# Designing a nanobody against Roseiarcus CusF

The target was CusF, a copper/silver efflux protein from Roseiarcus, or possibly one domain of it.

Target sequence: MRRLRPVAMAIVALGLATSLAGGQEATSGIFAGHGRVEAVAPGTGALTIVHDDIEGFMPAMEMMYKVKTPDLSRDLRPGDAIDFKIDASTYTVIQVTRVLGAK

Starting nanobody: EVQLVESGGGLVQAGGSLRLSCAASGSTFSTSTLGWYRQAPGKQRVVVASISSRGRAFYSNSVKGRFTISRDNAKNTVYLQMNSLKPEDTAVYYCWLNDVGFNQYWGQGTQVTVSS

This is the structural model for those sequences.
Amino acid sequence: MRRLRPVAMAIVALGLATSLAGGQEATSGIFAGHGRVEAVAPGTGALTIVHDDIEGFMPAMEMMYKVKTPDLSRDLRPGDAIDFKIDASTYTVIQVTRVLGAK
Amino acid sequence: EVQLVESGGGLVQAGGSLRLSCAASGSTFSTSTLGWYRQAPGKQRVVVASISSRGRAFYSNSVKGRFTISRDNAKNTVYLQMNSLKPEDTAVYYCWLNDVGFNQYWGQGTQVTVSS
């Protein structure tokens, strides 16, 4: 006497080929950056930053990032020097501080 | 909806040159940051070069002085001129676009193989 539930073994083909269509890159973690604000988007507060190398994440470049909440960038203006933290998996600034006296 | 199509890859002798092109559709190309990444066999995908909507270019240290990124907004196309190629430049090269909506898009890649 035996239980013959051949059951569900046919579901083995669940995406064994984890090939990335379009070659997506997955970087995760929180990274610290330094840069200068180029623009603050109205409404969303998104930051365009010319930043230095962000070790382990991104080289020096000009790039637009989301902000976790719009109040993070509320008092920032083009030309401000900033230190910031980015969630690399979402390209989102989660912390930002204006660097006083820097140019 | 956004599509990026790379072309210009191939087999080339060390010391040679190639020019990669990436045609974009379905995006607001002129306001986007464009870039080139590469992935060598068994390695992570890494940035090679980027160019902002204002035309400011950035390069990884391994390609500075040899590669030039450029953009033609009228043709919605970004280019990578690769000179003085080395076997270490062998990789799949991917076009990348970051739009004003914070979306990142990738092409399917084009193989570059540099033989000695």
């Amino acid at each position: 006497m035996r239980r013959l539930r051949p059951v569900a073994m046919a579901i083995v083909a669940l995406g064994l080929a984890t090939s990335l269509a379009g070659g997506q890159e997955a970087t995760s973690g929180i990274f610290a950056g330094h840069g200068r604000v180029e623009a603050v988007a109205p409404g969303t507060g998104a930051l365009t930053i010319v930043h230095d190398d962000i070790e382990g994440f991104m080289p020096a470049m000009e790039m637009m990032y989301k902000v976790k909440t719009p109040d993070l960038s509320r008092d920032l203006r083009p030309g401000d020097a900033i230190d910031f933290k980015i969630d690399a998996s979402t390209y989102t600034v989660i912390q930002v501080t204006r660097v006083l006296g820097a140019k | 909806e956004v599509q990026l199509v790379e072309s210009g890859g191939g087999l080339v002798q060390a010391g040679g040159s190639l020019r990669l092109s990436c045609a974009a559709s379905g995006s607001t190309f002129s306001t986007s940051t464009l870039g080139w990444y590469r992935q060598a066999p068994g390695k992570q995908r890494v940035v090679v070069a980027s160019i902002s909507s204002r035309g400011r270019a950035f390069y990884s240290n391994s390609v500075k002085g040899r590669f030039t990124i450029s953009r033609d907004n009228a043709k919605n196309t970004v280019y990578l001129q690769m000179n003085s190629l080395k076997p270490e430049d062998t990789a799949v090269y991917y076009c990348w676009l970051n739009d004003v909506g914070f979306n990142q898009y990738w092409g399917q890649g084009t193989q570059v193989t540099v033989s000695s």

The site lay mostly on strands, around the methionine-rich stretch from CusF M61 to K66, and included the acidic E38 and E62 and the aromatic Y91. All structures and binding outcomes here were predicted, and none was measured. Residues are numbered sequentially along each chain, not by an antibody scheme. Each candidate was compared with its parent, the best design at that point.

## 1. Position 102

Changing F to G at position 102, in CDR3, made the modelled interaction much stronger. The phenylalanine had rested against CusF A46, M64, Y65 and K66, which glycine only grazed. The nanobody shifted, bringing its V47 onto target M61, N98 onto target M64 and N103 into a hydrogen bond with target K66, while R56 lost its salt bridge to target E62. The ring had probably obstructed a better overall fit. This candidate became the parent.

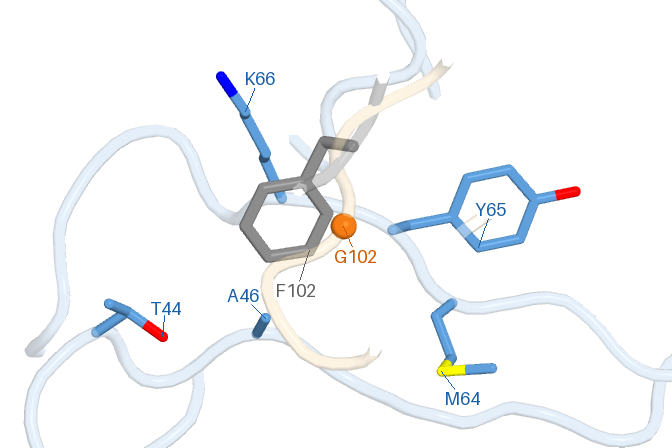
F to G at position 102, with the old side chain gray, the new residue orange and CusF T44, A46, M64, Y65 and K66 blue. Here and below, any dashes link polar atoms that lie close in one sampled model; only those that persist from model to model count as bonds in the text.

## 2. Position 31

(Requirement)
Scan the material above and copy every line that holds the string "nanobody".

(Solution for this task)
# Designing a nanobody against Roseiarcus CusF
Starting nanobody: EVQLVESGGGLVQAGGSLRLSCAASGSTFSTSTLGWYRQAPGKQRVVVASISSRGRAFYSNSVKGRFTISRDNAKNTVYLQMNSLKPEDTAVYYCWLNDVGFNQYWGQGTQVTVSS
Changing F to G at position 102, in CDR3, made the modelled interaction much stronger. The phenylalanine had rested against CusF A46, M64, Y65 and K66, which glycine only grazed. The nanobody shifted, bringing its V47 onto target M61, N98 onto target M64 and N103 into a hydrogen bond with target K66, while R56 lost its salt bridge to target E62. The ring had probably obstructed a better overall fit. This candidate became the parent.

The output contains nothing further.